Biotech corporations Ingenia Therapeutics cleared the preliminary review for a KOSDAQ listing, kicking off its initial public offering process. The ophthalmic disease therapy the company is co-developing with global big pharma Merck (MSD) in the United States has entered global phase 3 trials.
Ingenia Therapeutics said on the 22nd it received preliminary KOSDAQ listing approval from the Korea Exchange (KRX). Founded in 2018 in Boston, Ingenia is an antibody drug development corporations based on microvascular protection and restoration technology.
Founder Han Sang-yeol, the chief executive, is an antibody research and development expert who worked at the Samsung Advanced Institute of Technology, the Institute for Basic Science (IBS), Harvard Medical School, and U.S. biotech corporations. The company has brought on many researchers from global pharmaceutical companies.
Ingenia's core technology is a platform that directly activates TIE2, a protein that regulates vascular stability. Based on this, the company built the "TIE-body" and "LCIDEC" platforms. While existing therapies focused on adjusting the balance of vascular-related ligands (Ang1 and Ang2), Ingenia's technology directly activates the TIE2 receptor to stabilize vascular endothelial cells. The company said this can broaden the treatment range for chronic vascular inflammation and microvascular injury diseases.
Flagship pipeline IGT-427 is currently being developed globally by MSD under the name MK-8748. In 2022, Ingenia signed a technology transfer and joint research agreement with ophthalmology-focused biotech corporations EyeBio, and EyeBio became a subsidiary of MSD last year.
MSD recently began global phase 3 trials of "MK-8748" in patients with wet age-related macular degeneration, a cause of blindness in older adults. It is also preparing a phase 3 trial as a treatment for "diabetic macular edema," which reduces vision as a diabetes complication. The company said it expects longer duration of action and better treatment effects than widely used anti-VEGF therapies.
The kidney disease therapy IGT-303 under in-house development is also in global phase 1/2a trials, the company said. The candidate works by restoring damaged renal blood vessels and tissue to slow the progression of chronic kidney disease and diabetic kidney disease. The company said it plans to enter phase 2a within the first half of this year.
Beyond ophthalmology and kidney disease, the company is also pushing to expand indications to oncology, central nervous system, cardiovascular, and pulmonary diseases.

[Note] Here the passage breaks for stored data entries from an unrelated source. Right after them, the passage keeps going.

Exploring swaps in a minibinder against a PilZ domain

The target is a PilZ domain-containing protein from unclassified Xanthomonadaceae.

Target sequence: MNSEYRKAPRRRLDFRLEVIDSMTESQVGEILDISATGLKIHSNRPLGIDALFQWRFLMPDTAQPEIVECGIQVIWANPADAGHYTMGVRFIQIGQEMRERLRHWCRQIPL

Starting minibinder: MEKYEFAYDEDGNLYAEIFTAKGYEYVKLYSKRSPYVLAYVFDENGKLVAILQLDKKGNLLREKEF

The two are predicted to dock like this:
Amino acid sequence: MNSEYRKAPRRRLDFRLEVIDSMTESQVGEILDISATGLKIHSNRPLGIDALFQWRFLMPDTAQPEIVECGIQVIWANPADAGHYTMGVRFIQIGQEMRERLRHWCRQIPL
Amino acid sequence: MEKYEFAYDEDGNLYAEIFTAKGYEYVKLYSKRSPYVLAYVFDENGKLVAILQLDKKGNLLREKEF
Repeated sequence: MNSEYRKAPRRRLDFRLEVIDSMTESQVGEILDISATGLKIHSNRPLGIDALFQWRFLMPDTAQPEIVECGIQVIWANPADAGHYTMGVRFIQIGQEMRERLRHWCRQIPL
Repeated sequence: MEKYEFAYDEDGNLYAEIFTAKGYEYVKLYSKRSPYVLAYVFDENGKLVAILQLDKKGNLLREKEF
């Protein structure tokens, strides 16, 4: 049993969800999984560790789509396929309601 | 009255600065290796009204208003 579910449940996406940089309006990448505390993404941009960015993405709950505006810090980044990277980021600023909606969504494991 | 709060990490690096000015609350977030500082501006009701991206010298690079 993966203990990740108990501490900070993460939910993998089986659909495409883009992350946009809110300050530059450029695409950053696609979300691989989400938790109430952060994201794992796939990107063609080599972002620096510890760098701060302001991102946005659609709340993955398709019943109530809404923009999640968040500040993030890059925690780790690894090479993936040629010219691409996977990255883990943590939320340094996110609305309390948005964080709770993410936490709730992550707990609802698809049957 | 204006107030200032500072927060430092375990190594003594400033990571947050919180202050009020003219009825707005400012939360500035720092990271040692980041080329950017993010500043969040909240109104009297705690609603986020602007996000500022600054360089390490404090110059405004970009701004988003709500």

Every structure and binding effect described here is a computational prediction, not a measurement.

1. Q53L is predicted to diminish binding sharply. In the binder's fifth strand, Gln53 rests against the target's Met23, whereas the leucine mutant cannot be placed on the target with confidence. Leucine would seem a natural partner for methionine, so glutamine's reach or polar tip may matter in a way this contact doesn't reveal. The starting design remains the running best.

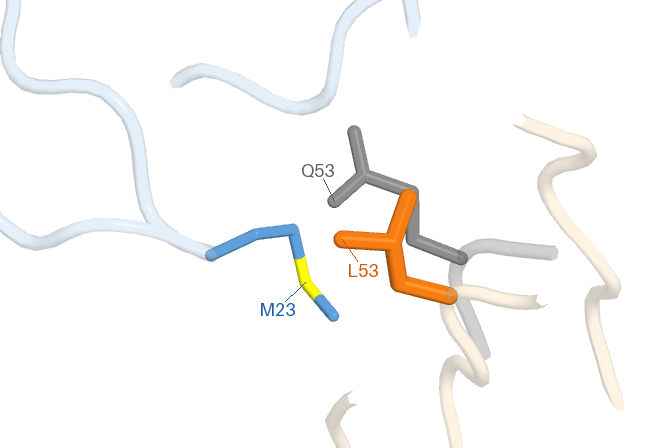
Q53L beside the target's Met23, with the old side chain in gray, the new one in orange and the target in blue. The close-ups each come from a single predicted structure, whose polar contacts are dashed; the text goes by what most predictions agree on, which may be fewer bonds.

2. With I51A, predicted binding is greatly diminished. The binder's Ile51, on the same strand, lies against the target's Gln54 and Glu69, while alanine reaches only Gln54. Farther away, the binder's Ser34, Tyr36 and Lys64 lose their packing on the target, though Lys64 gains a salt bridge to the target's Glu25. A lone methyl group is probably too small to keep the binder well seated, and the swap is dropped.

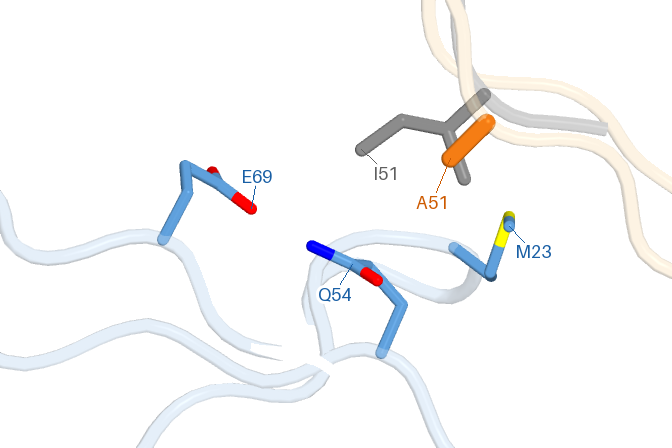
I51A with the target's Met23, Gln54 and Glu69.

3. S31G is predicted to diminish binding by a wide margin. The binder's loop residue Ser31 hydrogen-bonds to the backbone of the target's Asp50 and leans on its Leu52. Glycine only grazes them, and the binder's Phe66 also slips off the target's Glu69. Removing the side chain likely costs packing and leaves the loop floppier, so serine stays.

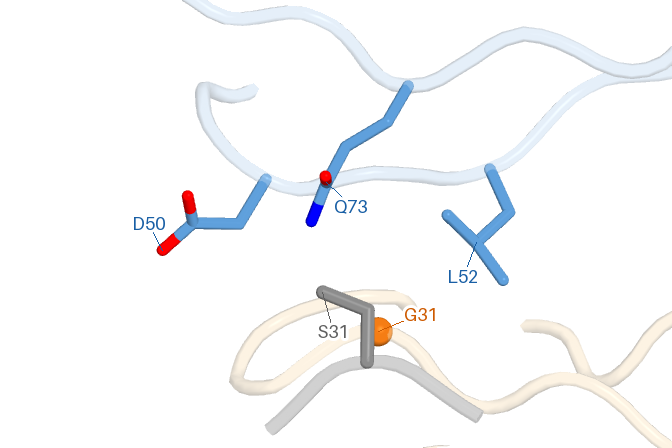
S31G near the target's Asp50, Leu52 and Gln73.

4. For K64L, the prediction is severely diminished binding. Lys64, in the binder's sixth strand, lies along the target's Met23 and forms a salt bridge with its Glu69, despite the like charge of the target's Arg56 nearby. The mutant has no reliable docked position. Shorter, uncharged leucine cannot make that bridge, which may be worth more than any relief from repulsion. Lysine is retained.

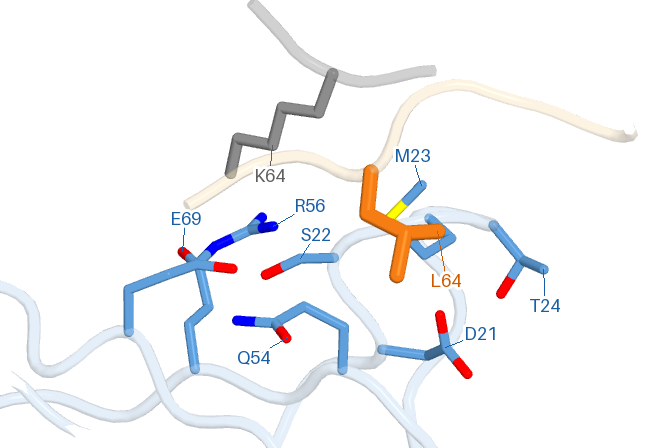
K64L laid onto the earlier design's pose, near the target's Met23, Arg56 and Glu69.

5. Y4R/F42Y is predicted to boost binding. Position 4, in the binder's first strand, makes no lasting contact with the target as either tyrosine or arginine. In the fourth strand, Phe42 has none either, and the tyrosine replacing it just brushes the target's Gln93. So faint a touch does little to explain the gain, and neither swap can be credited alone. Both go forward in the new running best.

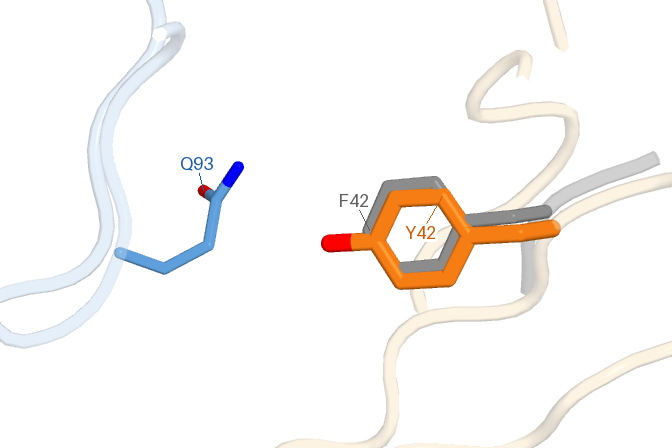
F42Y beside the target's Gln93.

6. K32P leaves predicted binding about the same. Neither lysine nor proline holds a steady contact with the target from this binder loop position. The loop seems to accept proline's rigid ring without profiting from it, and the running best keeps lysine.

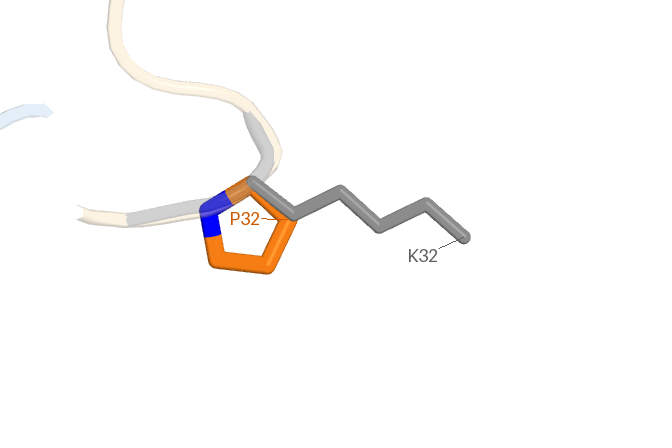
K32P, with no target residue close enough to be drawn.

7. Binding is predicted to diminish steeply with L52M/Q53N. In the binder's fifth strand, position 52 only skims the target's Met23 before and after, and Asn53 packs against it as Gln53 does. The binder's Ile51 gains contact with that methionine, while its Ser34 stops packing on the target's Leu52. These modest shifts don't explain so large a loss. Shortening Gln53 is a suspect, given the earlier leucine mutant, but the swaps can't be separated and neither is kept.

Han Sang-yeol, the head of Ingenia, said, "As MSD's global phase 3 trial of 'MK-8748' proceeds in parallel with the entry of in-house 'IGT-303' into phase 2a, the company is reaching a key inflection point," adding, "We will concentrate the funds secured through a KOSDAQ listing on advancing our platform technology and developing follow-on pipelines to deliver global new drug results based on Korea's original technology."